Testimonio de la Reforma y Post-Reforma.
- Martín Lutero declaró: «El alma puede prescindir de todo excepto de la Palabra de Dios. Donde falta la Palabra de Dios, no hay ayuda en absoluto. Pero si tiene la Palabra, es rica y no le falta nada, porque esta Palabra es la Palabra de vida, de verdad, de luz, de paz, de justicia, de salvación, de gozo, de libertad, de sabiduría, de poder, de gracia, de gloria y de toda bendición más allá de nuestro poder de pronunciar». (Prefacio al Antiguo Testamento, 1523).
- Thomas Watson escribió: «La Escritura es tanto la criadora como la alimentadora de la gracia. ¿Cómo nace el converso, sino por la Palabra de verdad? ¿Cómo crece, sino por la leche sincera de la Palabra?» (Un cuerpo de divinidad, 1692).

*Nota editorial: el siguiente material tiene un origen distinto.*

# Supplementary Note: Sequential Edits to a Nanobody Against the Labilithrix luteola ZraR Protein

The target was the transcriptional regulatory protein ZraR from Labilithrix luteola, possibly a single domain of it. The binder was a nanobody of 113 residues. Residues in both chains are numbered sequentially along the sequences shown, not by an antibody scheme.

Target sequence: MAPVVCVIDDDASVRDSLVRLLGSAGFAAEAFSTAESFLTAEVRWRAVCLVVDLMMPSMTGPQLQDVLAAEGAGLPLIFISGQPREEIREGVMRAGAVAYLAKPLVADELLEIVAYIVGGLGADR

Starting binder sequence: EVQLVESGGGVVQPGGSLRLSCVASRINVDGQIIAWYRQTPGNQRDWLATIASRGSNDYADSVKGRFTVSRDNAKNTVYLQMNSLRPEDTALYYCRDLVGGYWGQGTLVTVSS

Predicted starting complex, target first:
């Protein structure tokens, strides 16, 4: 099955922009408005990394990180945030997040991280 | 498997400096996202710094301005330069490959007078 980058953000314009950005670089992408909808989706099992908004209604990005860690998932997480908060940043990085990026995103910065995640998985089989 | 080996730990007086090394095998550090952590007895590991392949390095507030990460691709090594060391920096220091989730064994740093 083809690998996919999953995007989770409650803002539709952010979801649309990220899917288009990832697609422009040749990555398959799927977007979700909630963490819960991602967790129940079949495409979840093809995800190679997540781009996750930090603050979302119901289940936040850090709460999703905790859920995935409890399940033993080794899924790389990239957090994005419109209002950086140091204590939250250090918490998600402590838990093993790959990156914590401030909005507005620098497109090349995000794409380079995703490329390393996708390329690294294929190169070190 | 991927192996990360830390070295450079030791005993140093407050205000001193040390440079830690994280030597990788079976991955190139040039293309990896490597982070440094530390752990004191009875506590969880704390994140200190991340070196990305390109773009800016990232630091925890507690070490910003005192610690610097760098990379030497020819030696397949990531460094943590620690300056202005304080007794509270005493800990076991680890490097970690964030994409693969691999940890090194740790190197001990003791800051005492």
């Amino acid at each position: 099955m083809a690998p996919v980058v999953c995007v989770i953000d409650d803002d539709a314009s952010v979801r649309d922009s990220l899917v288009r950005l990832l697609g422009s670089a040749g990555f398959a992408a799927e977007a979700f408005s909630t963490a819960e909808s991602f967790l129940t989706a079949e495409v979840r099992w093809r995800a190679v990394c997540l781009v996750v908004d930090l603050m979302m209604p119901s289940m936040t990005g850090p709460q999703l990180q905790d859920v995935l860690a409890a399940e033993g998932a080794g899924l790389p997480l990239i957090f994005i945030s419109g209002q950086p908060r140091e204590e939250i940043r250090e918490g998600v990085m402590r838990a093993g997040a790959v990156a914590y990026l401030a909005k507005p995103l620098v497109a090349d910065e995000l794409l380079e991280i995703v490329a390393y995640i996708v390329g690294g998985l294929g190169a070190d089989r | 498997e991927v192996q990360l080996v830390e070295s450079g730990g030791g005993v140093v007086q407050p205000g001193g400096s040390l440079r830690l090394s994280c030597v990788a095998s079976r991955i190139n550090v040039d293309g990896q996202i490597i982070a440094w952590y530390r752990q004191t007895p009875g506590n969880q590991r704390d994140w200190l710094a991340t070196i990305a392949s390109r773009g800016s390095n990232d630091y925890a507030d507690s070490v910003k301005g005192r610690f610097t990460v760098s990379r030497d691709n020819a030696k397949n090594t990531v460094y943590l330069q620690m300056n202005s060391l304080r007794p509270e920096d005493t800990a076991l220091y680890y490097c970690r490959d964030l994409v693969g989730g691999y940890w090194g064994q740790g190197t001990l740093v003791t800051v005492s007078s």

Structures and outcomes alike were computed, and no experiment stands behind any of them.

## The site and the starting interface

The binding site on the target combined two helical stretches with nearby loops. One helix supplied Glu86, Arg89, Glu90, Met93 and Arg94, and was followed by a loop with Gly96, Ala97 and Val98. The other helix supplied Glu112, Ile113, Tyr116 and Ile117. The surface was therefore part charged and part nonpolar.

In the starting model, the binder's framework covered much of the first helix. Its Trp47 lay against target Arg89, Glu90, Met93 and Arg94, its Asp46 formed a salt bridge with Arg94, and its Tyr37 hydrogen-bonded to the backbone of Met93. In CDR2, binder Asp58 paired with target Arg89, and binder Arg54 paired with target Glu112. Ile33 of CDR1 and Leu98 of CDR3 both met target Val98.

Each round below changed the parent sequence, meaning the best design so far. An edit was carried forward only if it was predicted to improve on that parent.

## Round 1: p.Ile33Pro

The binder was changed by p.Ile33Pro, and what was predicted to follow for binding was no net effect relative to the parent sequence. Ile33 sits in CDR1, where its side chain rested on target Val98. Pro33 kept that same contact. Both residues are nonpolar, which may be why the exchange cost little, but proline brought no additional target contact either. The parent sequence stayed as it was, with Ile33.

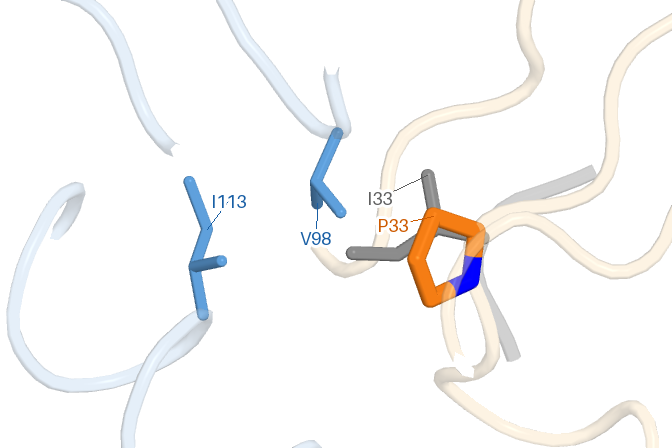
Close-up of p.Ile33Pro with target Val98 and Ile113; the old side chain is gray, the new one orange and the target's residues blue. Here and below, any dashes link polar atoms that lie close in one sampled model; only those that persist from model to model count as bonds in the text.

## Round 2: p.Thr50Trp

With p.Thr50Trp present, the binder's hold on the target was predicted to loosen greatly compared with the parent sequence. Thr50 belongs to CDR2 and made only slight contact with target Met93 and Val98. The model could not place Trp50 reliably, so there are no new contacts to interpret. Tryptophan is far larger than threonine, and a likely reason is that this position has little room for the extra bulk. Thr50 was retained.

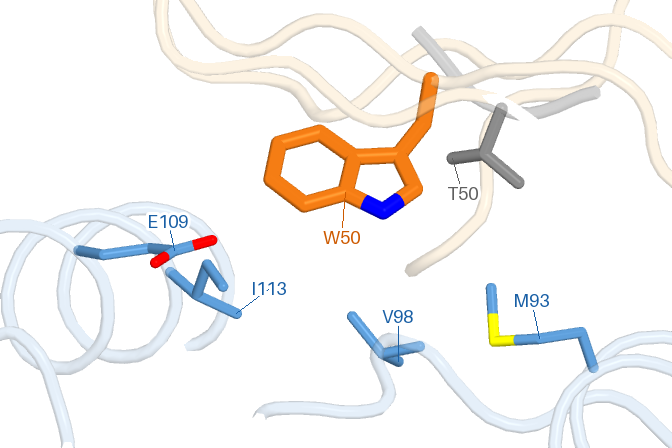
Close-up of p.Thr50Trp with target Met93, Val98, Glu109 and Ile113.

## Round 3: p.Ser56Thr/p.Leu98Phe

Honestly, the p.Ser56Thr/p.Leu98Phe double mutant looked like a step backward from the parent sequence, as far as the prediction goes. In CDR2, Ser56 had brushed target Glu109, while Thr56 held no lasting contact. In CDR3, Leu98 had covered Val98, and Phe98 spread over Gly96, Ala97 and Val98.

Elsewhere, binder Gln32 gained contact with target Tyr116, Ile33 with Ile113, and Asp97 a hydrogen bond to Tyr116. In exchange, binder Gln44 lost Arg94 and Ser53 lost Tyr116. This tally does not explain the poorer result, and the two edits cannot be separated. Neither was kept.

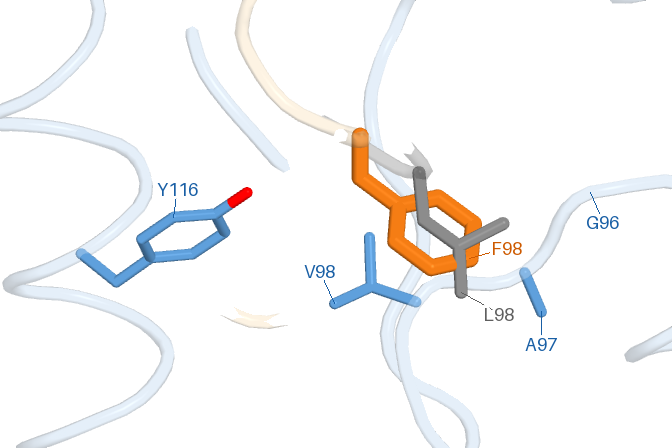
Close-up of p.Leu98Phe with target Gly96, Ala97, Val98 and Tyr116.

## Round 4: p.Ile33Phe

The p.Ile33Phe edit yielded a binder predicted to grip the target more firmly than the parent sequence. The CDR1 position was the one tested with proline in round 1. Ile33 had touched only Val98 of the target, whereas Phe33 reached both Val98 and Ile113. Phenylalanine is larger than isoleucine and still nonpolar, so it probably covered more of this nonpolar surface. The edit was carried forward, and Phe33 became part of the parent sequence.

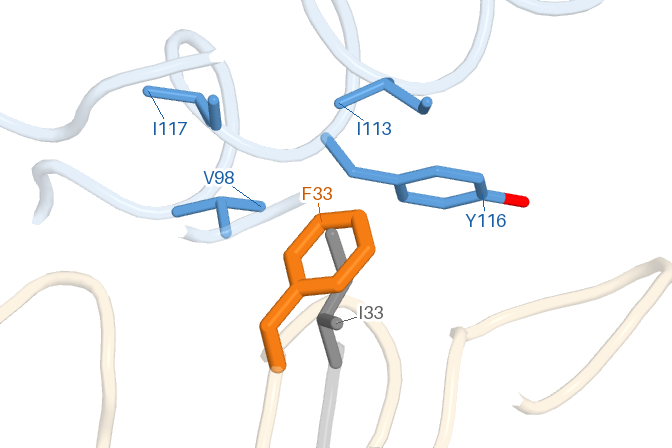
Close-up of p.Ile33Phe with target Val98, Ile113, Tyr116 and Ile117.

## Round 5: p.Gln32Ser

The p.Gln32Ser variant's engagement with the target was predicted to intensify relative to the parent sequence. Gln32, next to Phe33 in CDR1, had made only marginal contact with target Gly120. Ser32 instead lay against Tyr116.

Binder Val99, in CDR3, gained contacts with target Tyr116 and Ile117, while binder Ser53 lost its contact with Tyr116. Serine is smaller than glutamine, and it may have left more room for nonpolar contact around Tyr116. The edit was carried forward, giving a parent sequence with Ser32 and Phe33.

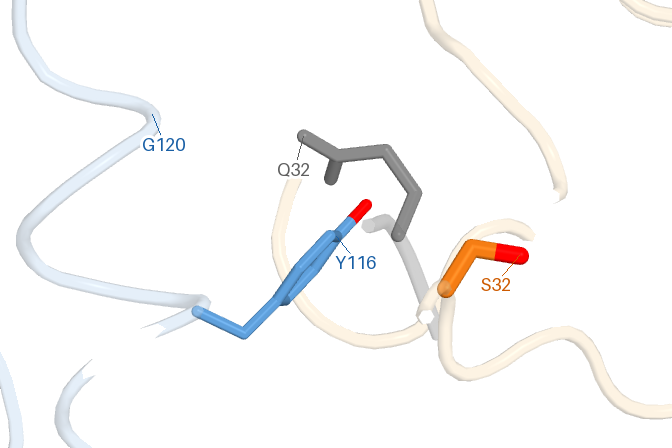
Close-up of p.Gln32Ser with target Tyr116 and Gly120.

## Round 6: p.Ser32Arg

- Herman Bavinck se hace eco de esto en el período moderno: «La Palabra no es solo el instrumento del Espíritu; también es la forma en que se realiza la obra del Espíritu. La Palabra y el Espíritu no son dos poderes separados, sino el único poder divino de revelación y regeneración». (Dogmática Reformada, I. §3).
Conclusión
Desde la Gran Comisión hasta el testimonio apostólico en Hechos y la instrucción de las Epístolas, el Nuevo Testamento presenta consistentemente la Palabra de Dios como el medio por el cual Cristo gobierna su iglesia. La Palabra proclama la verdad, disciplina al rebaño, consuela a los santos y manifiesta el amor de Cristo.

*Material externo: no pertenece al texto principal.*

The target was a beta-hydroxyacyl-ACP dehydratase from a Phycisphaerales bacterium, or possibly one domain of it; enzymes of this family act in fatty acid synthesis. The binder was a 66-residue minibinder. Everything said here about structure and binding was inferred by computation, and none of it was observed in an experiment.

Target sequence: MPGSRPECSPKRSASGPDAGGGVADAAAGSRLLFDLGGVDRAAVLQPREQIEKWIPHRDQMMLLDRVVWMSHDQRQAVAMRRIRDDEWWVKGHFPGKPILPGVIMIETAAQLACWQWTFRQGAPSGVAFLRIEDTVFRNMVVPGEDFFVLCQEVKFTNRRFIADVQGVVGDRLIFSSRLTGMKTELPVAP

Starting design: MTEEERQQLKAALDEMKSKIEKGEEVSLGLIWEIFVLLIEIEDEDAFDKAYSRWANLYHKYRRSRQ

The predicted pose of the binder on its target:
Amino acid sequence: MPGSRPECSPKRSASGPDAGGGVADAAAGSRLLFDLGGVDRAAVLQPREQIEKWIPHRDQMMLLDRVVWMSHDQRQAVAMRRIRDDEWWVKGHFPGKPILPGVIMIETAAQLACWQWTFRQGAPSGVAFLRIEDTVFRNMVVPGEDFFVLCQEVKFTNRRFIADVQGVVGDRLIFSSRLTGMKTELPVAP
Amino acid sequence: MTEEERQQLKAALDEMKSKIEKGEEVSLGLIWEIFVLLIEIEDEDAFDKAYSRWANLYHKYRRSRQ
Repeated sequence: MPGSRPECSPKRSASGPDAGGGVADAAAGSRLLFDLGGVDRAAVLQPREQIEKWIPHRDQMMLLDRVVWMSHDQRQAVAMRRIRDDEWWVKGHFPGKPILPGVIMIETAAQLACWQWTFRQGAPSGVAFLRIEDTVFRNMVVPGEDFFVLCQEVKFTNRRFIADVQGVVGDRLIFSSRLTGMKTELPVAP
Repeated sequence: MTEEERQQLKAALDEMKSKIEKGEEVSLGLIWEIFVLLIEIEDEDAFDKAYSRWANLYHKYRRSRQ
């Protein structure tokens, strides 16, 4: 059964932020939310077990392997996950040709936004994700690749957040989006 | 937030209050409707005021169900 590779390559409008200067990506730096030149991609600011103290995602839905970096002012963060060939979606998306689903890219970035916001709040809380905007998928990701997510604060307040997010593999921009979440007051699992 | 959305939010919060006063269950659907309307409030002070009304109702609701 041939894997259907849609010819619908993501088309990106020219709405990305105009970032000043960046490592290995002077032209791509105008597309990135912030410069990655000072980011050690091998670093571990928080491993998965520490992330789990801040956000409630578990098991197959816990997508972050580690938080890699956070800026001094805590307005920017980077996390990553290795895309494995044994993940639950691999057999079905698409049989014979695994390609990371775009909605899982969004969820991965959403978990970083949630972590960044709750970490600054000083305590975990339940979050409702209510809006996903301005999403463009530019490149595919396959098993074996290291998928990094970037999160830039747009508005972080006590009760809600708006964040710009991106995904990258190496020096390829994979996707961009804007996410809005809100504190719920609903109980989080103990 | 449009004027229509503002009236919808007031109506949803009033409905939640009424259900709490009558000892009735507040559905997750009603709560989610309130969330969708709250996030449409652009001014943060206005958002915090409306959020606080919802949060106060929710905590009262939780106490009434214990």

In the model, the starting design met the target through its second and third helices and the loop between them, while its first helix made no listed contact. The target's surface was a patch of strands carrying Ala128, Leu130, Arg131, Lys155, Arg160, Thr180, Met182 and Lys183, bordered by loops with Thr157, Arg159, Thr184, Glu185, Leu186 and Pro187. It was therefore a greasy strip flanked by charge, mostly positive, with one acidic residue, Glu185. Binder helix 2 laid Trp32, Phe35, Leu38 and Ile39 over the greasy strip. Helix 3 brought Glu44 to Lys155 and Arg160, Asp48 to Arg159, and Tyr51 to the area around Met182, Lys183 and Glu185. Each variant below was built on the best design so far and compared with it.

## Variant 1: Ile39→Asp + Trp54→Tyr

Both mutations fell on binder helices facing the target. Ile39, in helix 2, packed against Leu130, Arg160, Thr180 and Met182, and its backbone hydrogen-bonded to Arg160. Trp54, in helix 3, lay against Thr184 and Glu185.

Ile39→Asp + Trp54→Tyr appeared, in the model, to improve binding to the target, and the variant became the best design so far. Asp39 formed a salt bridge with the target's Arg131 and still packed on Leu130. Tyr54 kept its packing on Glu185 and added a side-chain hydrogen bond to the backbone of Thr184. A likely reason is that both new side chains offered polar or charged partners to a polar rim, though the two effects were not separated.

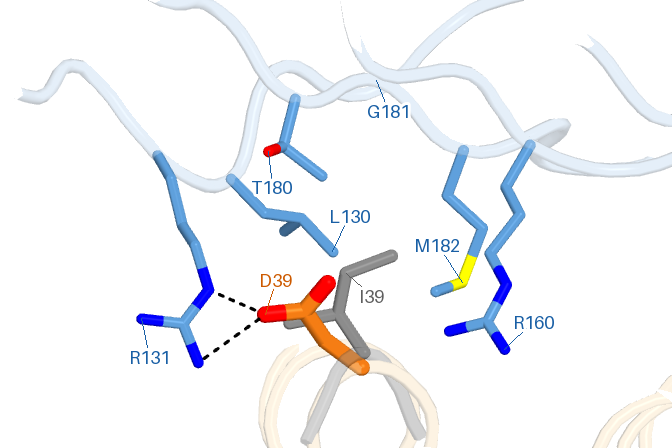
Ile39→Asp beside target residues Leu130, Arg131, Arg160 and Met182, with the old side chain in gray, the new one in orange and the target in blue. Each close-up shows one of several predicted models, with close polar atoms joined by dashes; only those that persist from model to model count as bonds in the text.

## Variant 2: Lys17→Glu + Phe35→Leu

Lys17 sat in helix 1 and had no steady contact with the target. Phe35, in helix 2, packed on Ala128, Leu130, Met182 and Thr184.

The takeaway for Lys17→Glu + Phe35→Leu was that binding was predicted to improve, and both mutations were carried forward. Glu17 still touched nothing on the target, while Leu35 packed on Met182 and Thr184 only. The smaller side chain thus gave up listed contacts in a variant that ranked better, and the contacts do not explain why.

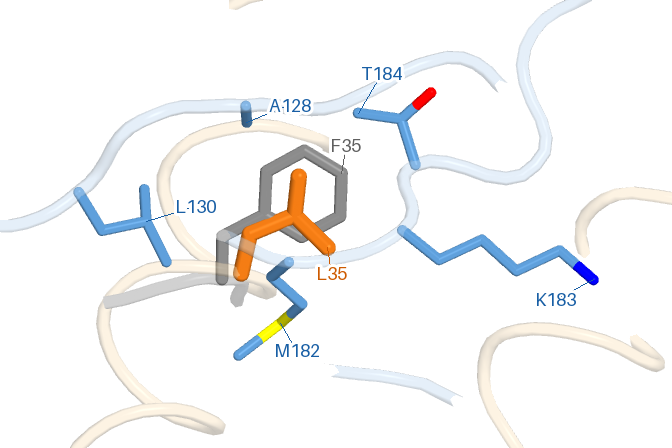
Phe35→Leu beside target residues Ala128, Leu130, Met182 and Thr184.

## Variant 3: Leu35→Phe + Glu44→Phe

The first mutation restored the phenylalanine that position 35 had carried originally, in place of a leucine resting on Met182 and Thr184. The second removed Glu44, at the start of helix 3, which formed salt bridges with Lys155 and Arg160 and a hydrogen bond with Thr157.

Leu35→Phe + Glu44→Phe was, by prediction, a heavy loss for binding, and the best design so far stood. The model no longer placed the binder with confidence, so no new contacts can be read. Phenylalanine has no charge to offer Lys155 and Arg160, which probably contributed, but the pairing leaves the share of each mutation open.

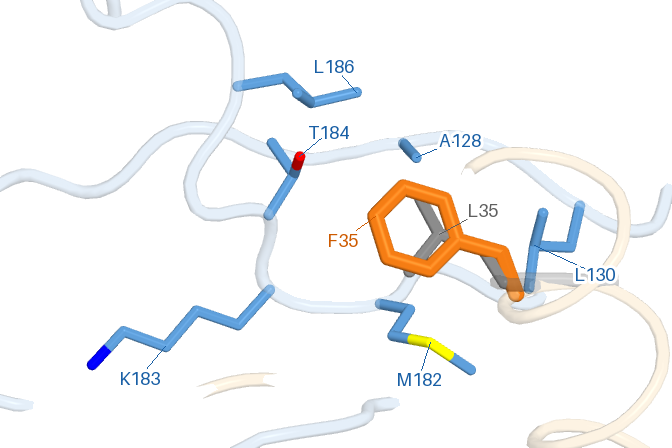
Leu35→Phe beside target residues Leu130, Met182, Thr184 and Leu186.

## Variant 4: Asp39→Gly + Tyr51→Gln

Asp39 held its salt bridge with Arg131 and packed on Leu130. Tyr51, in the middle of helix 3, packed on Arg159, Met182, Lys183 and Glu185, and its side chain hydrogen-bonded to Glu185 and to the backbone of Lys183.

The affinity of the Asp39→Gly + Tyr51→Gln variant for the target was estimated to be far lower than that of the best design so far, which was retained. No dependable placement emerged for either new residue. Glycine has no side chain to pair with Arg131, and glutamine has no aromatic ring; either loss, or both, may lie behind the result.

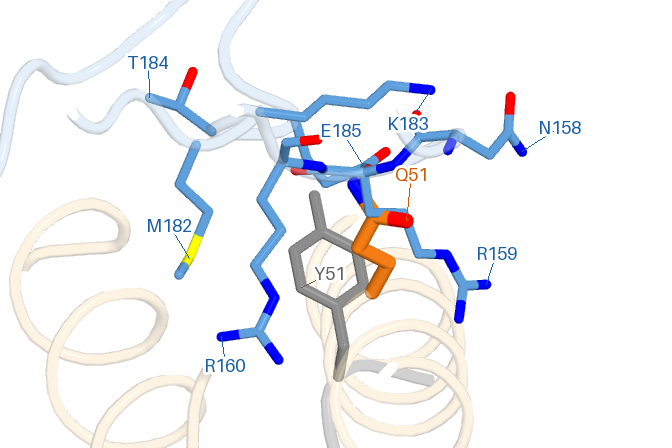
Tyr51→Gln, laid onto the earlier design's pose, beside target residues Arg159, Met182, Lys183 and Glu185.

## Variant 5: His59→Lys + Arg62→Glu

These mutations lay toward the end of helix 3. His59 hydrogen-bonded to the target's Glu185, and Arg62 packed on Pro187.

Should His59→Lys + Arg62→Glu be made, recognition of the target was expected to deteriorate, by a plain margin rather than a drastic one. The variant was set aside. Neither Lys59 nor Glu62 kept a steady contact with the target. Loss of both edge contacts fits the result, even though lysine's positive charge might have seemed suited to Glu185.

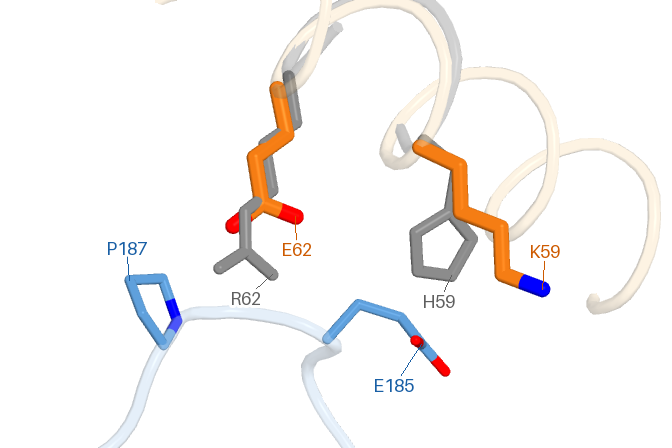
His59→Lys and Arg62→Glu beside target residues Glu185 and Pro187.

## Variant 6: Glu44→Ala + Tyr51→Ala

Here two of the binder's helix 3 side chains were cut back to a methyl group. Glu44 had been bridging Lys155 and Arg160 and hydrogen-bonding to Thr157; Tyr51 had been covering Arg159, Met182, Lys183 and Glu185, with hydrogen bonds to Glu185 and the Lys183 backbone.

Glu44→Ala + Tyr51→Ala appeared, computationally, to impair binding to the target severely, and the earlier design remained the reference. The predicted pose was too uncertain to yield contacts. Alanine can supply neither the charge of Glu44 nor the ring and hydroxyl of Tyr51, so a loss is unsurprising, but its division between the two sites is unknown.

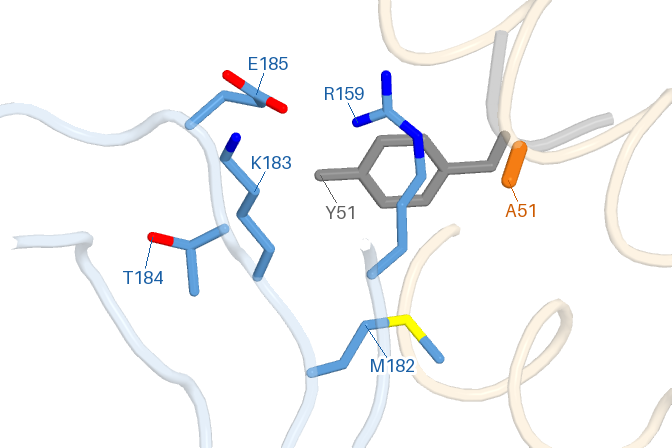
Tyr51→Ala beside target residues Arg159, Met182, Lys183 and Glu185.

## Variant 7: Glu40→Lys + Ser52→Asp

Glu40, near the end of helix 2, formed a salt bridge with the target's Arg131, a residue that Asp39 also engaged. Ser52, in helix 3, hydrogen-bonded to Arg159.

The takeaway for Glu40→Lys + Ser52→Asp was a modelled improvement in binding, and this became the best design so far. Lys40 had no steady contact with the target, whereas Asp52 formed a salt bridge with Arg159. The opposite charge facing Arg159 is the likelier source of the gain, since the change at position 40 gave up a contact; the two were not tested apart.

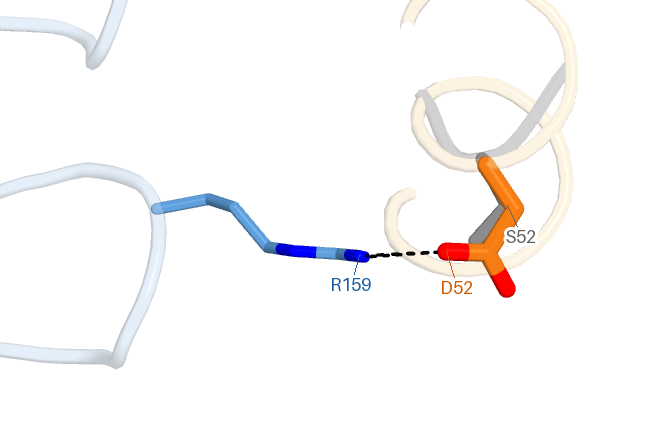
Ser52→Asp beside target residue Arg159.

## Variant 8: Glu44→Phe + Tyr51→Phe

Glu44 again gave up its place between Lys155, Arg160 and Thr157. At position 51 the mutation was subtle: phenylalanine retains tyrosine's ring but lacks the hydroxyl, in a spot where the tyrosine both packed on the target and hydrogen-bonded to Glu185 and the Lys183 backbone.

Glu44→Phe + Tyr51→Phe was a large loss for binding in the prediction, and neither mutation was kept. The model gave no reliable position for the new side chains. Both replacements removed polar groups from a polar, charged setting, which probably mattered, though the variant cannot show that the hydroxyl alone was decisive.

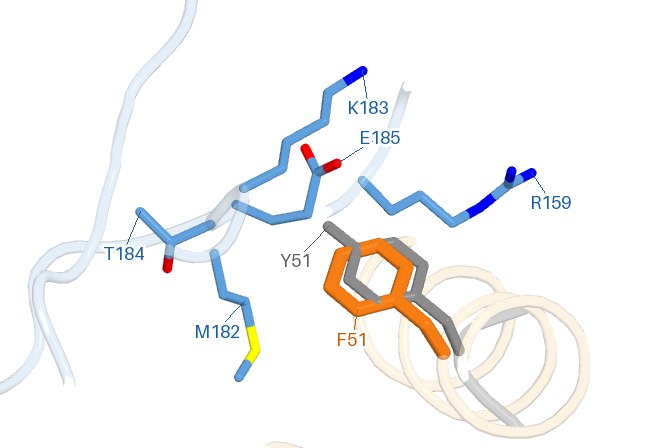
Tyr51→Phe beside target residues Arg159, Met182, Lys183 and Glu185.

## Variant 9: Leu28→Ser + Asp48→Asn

El testimonio de los Padres, los reformadores, los puritanos y los teólogos modernos afirman la misma verdad: Cristo gobierna su iglesia a través de su Palabra. Como Calvino resumió correctamente: «La iglesia es la creación de la Palabra, y es sostenida por ella. No puede ser de otra manera; porque, así como la iglesia debe su nacimiento al Verbo, así es solo por el mismo Verbo que se nutre y se conserva». (Institutos, 4.1.5).
Apartarse de la Palabra es apartarse de Cristo mismo. Someterse a la Palabra es vivir bajo el gobierno misericordioso del Señor resucitado. Por lo tanto, la salud, la santidad y la esperanza de la iglesia en todas las épocas no descansan en la invención humana, sino en la humilde obediencia a la Palabra de Dios.